Segment Start: LISTED ENTRIES

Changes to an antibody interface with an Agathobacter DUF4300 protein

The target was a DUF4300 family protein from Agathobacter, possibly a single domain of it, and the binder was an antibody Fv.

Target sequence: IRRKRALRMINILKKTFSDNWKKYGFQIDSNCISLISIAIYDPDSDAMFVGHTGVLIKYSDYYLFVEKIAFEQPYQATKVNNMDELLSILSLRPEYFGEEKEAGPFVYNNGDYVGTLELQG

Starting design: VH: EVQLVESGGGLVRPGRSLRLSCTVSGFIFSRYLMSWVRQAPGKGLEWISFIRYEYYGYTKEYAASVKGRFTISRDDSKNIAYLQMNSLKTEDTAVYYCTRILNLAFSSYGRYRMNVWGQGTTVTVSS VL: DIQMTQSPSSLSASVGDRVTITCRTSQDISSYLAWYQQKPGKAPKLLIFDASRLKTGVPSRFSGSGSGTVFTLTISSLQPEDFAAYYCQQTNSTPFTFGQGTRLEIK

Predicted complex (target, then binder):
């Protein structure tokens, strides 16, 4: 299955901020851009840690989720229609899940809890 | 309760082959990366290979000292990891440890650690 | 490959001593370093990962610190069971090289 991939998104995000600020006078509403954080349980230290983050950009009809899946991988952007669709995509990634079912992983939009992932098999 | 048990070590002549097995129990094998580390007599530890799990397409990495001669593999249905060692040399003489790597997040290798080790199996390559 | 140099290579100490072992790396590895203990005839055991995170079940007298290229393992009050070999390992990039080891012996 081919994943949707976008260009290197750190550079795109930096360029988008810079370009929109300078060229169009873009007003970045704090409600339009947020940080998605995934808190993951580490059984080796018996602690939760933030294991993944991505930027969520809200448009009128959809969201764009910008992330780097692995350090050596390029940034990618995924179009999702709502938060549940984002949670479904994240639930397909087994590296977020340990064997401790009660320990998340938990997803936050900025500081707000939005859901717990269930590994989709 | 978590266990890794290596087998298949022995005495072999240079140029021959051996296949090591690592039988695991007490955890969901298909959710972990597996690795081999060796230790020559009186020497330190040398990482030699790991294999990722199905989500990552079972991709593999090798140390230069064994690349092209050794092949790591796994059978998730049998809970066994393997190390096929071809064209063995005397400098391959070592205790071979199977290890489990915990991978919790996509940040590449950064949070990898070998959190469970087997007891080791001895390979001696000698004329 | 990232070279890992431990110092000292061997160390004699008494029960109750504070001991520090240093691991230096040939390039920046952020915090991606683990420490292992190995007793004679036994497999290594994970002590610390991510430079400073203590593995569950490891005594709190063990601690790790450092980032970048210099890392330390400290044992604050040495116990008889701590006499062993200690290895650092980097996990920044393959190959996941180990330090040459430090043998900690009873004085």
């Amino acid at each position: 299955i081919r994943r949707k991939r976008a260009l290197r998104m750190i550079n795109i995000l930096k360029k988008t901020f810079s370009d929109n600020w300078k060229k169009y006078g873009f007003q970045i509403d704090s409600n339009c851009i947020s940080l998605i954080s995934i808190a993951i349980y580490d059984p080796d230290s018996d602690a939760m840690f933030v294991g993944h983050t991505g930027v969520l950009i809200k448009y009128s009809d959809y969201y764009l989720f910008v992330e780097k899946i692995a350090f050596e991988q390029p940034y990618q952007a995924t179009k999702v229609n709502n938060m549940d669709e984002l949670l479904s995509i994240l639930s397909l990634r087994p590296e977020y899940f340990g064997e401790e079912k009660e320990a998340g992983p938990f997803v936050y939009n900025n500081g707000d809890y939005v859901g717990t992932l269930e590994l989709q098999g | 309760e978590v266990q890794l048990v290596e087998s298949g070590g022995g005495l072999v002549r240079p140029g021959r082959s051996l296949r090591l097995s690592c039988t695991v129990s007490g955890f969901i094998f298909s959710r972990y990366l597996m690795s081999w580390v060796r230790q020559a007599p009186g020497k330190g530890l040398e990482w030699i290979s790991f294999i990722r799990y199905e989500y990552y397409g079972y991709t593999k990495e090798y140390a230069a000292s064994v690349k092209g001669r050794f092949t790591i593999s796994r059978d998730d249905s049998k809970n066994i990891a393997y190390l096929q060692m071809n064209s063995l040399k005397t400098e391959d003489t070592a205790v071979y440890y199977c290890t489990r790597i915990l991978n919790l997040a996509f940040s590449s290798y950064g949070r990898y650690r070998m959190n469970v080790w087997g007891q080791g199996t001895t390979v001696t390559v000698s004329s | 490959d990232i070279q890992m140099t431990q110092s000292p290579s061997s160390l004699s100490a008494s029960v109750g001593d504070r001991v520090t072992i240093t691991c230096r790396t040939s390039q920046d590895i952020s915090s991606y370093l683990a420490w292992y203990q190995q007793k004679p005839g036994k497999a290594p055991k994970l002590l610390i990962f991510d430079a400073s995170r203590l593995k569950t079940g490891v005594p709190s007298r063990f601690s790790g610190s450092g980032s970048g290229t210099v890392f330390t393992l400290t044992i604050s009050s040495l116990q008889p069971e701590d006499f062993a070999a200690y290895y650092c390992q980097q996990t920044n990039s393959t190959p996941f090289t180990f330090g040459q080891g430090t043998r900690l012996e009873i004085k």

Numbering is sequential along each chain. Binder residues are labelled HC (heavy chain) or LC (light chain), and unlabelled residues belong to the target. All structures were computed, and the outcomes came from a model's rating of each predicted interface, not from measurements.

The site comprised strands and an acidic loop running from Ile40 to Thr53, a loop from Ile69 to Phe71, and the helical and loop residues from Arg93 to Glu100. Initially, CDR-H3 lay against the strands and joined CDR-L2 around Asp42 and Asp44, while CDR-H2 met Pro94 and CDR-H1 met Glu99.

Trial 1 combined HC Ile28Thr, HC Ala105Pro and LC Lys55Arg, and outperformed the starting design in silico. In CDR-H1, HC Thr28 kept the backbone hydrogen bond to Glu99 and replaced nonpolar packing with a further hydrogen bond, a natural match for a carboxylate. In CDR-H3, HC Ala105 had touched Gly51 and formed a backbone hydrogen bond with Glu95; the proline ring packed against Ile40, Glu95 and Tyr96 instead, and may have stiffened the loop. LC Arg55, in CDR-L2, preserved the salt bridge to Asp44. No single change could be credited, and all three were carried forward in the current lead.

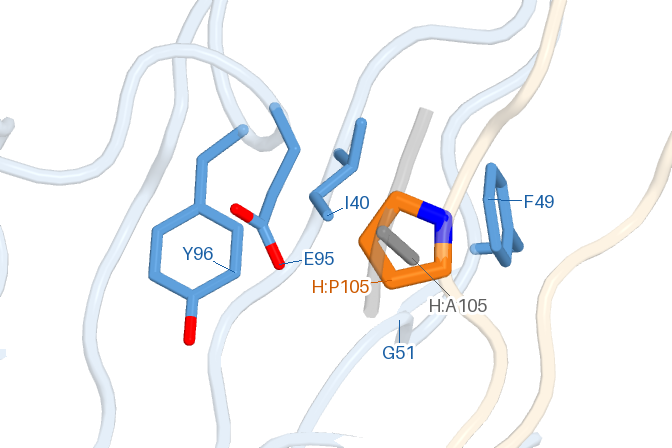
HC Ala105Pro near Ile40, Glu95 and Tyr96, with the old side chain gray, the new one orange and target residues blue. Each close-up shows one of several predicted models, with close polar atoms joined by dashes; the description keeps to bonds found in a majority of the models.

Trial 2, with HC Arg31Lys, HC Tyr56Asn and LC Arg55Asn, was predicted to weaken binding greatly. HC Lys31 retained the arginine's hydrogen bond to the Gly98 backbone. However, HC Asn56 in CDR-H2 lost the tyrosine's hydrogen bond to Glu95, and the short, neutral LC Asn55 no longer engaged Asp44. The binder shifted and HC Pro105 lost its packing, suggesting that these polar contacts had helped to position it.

Segment End: LISTED ENTRIES
Segment Start: LISTED ENTRIES

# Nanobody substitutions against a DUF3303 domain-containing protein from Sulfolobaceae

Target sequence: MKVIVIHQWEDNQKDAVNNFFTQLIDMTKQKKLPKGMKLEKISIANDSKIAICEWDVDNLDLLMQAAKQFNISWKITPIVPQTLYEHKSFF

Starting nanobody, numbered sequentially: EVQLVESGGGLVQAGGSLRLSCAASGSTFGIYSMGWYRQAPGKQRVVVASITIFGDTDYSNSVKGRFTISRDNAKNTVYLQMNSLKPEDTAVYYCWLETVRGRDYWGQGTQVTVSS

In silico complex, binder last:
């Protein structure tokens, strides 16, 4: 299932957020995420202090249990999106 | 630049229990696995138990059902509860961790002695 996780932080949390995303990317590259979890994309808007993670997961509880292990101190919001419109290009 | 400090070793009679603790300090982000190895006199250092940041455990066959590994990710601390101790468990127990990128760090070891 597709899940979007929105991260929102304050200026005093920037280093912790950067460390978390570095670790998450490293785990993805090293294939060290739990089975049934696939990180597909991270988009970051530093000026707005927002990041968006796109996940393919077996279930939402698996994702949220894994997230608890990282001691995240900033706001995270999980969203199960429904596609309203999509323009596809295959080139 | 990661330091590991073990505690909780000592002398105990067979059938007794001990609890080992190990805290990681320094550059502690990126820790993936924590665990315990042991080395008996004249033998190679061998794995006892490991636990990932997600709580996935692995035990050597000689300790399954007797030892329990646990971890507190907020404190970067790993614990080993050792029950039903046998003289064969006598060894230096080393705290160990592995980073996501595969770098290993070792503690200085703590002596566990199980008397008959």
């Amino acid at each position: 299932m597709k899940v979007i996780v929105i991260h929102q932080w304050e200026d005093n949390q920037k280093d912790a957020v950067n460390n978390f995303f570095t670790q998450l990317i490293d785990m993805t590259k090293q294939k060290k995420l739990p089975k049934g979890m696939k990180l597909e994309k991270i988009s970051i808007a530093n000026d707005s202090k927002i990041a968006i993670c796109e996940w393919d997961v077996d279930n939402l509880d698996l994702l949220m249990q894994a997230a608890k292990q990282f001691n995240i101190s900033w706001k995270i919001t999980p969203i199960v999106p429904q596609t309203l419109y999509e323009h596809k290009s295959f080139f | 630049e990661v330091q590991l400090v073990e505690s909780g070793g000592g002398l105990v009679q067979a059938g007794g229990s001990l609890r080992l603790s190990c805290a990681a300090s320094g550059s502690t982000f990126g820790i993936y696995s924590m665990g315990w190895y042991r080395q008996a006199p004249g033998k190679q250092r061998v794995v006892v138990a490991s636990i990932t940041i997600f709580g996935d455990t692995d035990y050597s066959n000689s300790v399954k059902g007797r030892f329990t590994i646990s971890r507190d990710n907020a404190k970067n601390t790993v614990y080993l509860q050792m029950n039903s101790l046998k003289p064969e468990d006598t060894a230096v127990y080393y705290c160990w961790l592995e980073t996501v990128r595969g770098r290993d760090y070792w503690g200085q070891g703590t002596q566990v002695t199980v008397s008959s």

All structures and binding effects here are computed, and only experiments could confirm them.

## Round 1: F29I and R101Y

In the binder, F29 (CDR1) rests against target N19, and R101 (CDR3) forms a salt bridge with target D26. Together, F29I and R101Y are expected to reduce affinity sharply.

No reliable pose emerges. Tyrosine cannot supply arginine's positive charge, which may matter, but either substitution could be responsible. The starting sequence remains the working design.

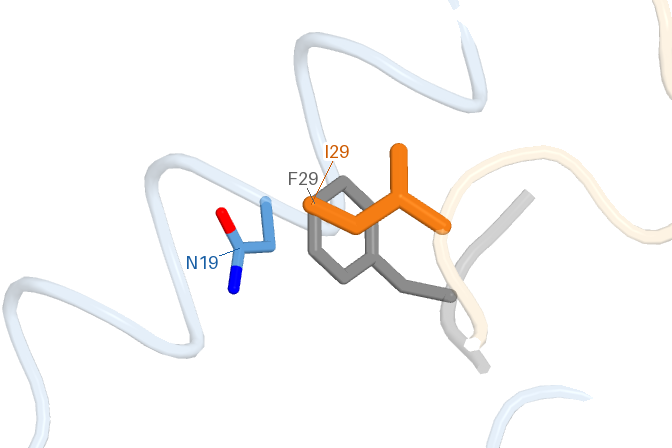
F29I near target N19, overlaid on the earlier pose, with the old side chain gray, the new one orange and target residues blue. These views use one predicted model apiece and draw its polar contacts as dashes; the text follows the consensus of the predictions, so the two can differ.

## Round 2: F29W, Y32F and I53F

Segment End: LISTED ENTRIES

From the records above, transcribe exactly the run of lines that opens with the line holding "Numbering is sequential" and closes with the line holding "The site comprised", both included.

RESPONSE TO THIS TASK
Numbering is sequential along each chain. Binder residues are labelled HC (heavy chain) or LC (light chain), and unlabelled residues belong to the target. All structures were computed, and the outcomes came from a model's rating of each predicted interface, not from measurements.

The site comprised strands and an acidic loop running from Ile40 to Thr53, a loop from Ile69 to Phe71, and the helical and loop residues from Arg93 to Glu100. Initially, CDR-H3 lay against the strands and joined CDR-L2 around Asp42 and Asp44, while CDR-H2 met Pro94 and CDR-H1 met Glu99.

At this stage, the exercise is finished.